Tuesday, 2 May 2017

Humpback Whales of the Atlantic Ocean -- Giants of the Deep Sea

Introduction :

It is distressing to know that a large number of Humpback Whales on the Atlantic Coastline of the U.S. East Coast are dying or getting beached from North Carolina to Maine.

The root cause of their deaths must be investigated as soon as possible. Atlantic Humpback Whales are Precious Whales in more ways than one.

They are well known for their singing repertoire during the breeding cycle. Singing is mostly done by Males. Their Songs are distinct and unique as compared to other sounds made by them.

Their Songs usually last 10 minutes, but can go on for hours sometimes. The singing male has been seen surfacing to breathe between repetitions of the song.

All Males at a "Breeding Region" usually sing the same song to attract females though changes to the song can occur during the course of the breeding season.

Humpback Whales are the 5th largest of the Baleen Whales and are usually stockier than other whales.

They normally weigh anything from 25-30 Tonnes.

In the North Atlantic Ocean, Humpback Whales are thought to form discrete clusters of Pods in and around their feeding grounds which is usually near the Gulf of Maine, Newfoundland, Labrador etc.

The Humpback Whale Migration is thought to be the largest among any mammals.

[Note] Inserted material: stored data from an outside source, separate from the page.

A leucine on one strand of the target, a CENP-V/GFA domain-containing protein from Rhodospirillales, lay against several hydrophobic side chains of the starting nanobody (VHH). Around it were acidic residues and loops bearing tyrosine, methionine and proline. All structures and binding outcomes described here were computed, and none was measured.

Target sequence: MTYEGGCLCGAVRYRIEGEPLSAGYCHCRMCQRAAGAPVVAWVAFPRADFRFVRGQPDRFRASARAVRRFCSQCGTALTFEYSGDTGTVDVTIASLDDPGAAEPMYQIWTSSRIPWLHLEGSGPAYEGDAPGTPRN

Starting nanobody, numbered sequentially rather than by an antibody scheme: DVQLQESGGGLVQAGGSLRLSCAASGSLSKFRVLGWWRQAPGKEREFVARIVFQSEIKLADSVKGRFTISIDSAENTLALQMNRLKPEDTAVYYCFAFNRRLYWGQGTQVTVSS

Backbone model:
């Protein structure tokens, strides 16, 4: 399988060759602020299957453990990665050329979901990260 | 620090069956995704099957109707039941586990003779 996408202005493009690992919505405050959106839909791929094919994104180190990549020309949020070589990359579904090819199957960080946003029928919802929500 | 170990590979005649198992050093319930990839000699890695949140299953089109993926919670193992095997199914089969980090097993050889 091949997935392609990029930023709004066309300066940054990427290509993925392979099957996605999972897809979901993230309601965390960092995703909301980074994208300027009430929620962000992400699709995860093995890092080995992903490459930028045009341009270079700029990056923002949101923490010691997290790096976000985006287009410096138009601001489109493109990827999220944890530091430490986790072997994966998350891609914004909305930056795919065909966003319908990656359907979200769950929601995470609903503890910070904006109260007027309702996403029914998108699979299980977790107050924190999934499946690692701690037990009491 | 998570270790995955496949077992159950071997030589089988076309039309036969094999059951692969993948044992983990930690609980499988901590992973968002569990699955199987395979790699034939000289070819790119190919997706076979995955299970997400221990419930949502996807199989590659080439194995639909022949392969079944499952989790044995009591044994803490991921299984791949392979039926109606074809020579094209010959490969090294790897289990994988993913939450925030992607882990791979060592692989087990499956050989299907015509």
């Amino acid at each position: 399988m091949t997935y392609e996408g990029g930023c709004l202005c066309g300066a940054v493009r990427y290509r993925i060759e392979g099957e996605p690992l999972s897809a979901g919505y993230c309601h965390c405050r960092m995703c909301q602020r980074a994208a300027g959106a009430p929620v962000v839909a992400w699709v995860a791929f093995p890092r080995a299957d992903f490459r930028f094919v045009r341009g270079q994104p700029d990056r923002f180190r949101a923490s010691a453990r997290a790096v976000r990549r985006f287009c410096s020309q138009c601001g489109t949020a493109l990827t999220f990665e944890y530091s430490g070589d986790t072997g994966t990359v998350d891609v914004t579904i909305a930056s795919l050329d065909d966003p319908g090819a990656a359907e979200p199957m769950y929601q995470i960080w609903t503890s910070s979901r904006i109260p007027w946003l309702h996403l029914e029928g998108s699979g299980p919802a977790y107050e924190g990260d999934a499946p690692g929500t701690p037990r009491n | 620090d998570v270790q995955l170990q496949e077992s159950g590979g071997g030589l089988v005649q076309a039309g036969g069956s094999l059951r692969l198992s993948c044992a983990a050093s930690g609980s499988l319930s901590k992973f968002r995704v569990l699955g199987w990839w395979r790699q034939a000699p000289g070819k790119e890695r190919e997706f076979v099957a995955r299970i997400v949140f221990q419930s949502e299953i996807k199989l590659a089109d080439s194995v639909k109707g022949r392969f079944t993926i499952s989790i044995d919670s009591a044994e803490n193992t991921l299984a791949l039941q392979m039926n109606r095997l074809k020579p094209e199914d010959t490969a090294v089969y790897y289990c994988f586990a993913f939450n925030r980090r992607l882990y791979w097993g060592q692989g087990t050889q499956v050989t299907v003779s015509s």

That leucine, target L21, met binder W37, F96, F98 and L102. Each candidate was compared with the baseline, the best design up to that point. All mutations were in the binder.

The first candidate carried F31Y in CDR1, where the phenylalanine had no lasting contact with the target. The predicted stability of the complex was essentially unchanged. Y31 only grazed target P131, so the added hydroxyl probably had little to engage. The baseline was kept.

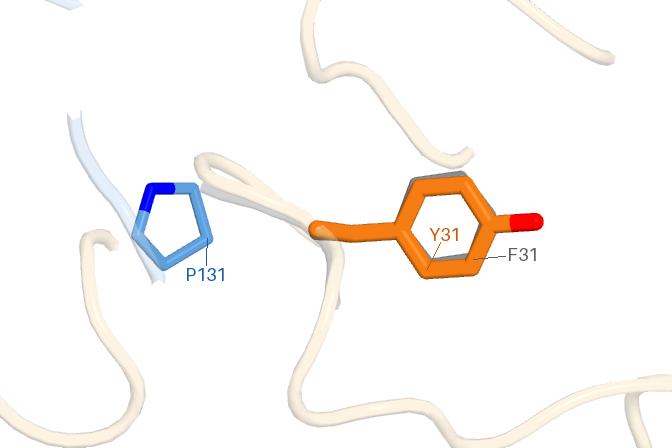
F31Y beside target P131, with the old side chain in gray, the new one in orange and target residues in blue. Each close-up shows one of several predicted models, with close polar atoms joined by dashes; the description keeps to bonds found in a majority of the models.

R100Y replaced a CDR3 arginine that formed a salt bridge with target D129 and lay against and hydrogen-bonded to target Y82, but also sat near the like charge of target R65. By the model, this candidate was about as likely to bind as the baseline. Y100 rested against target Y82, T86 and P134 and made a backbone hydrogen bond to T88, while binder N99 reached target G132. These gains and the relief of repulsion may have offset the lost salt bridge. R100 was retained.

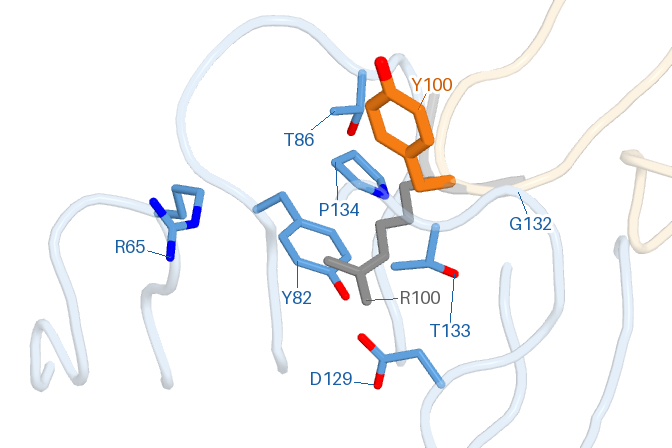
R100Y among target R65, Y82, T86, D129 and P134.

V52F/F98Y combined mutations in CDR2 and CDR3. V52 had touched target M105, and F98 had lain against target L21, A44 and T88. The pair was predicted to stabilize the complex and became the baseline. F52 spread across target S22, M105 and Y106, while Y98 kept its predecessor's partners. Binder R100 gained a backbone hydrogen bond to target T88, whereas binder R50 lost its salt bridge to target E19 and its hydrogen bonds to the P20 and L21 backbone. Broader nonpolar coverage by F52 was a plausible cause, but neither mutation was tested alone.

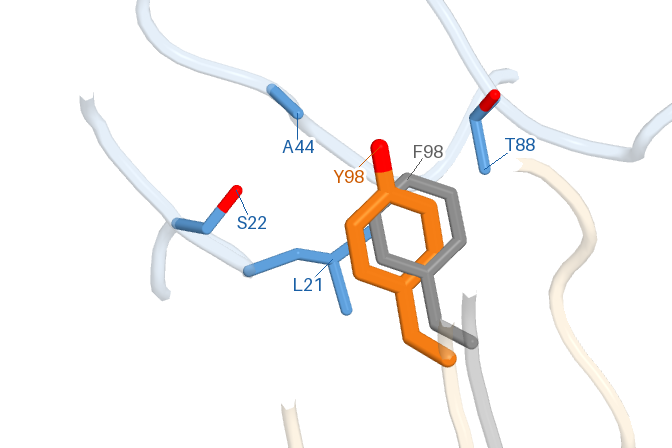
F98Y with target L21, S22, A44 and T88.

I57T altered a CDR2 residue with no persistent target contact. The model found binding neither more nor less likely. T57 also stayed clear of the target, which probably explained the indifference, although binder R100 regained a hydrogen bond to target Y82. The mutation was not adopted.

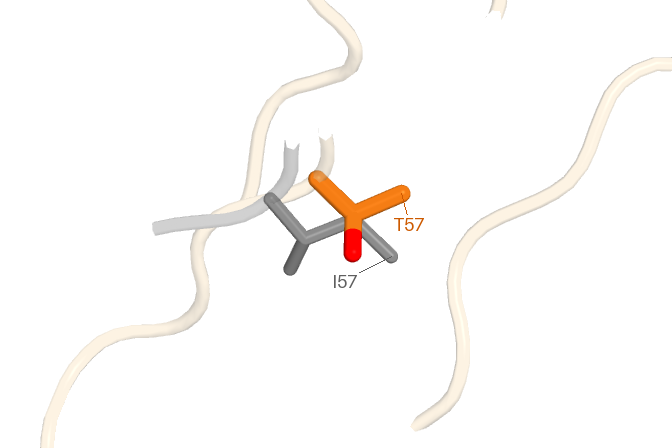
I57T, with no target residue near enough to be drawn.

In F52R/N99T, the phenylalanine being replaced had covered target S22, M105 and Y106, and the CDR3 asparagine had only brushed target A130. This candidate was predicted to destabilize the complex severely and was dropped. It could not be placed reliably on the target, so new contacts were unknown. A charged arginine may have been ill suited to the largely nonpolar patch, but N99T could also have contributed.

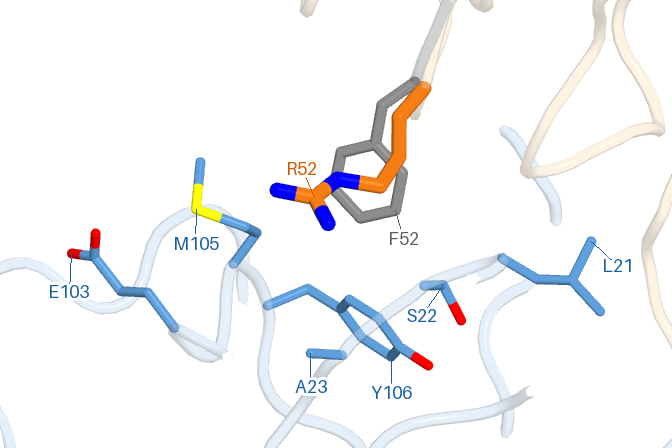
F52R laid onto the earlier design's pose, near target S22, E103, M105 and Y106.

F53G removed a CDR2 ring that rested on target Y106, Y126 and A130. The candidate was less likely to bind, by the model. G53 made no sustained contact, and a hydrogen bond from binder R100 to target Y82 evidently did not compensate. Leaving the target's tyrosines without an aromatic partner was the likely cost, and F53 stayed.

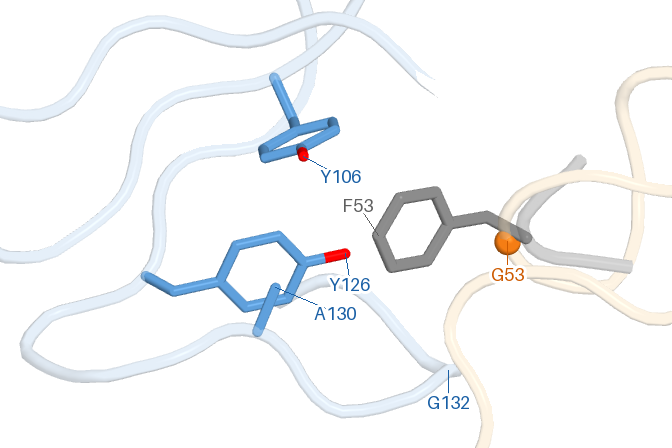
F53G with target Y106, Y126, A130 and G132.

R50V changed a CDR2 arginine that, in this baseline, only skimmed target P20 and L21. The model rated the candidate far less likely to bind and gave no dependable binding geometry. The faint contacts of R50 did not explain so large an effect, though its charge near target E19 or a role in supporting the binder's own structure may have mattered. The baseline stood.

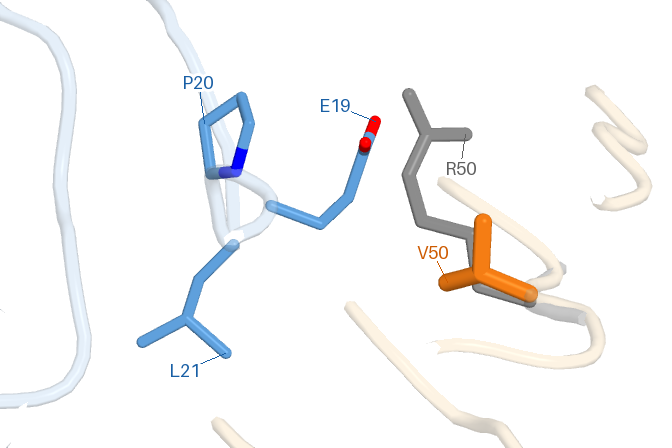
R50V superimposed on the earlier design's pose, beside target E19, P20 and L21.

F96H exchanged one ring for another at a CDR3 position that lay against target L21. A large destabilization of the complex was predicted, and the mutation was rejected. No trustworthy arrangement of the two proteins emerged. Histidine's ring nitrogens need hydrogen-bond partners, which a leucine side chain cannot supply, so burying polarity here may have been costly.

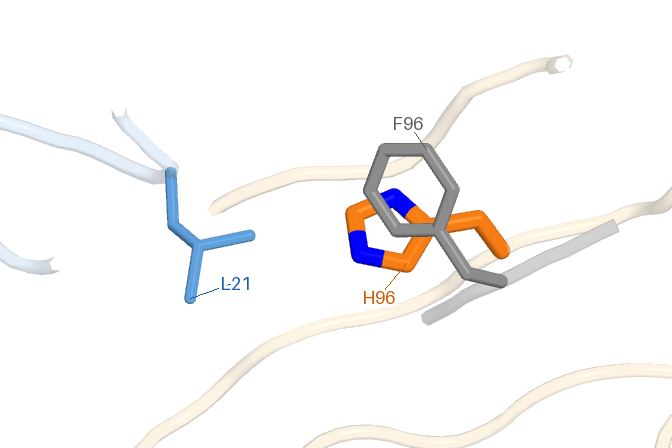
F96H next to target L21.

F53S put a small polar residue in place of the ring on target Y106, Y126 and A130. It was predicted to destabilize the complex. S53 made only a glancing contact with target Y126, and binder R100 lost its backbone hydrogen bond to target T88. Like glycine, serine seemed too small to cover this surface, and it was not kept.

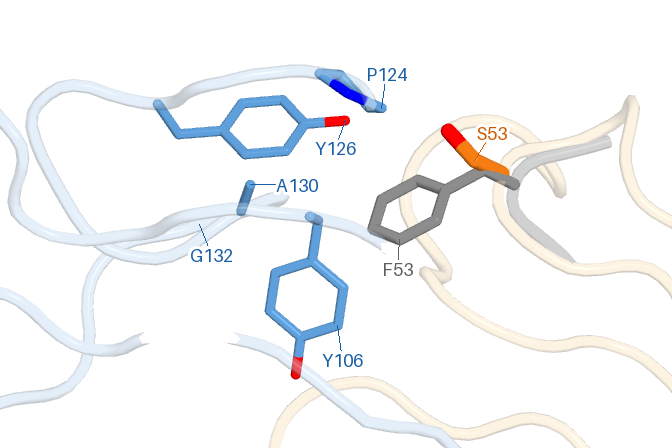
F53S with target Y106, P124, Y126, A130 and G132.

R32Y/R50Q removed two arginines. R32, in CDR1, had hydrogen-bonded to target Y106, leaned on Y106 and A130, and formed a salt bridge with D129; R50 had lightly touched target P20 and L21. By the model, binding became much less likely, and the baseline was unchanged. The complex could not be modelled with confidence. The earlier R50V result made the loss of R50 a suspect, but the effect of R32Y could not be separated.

They can be considered to be "Long Distance Trekkers".

Some reasons for their long distance migration include "Predator Avoidance" specially avoiding Sharks and Orcas also known as Killer Whales. Another reason for their long distance migration includes abundance of food and warm water in their breeding grounds.

Conclusion :

One of the biggest threats to Atlantic Humpback Whales is "Pollution". Specially, dumping of Industrial Waste on the High Seas and in Estuaries which flow into the Ocean resulting in the ingestion of "Contaminated Prey" ultimately resulting in the death of Dozens of Humpbacks.

Let us promise to keep Oceans which are the Homes of Humpbacks free of Industrial Waste.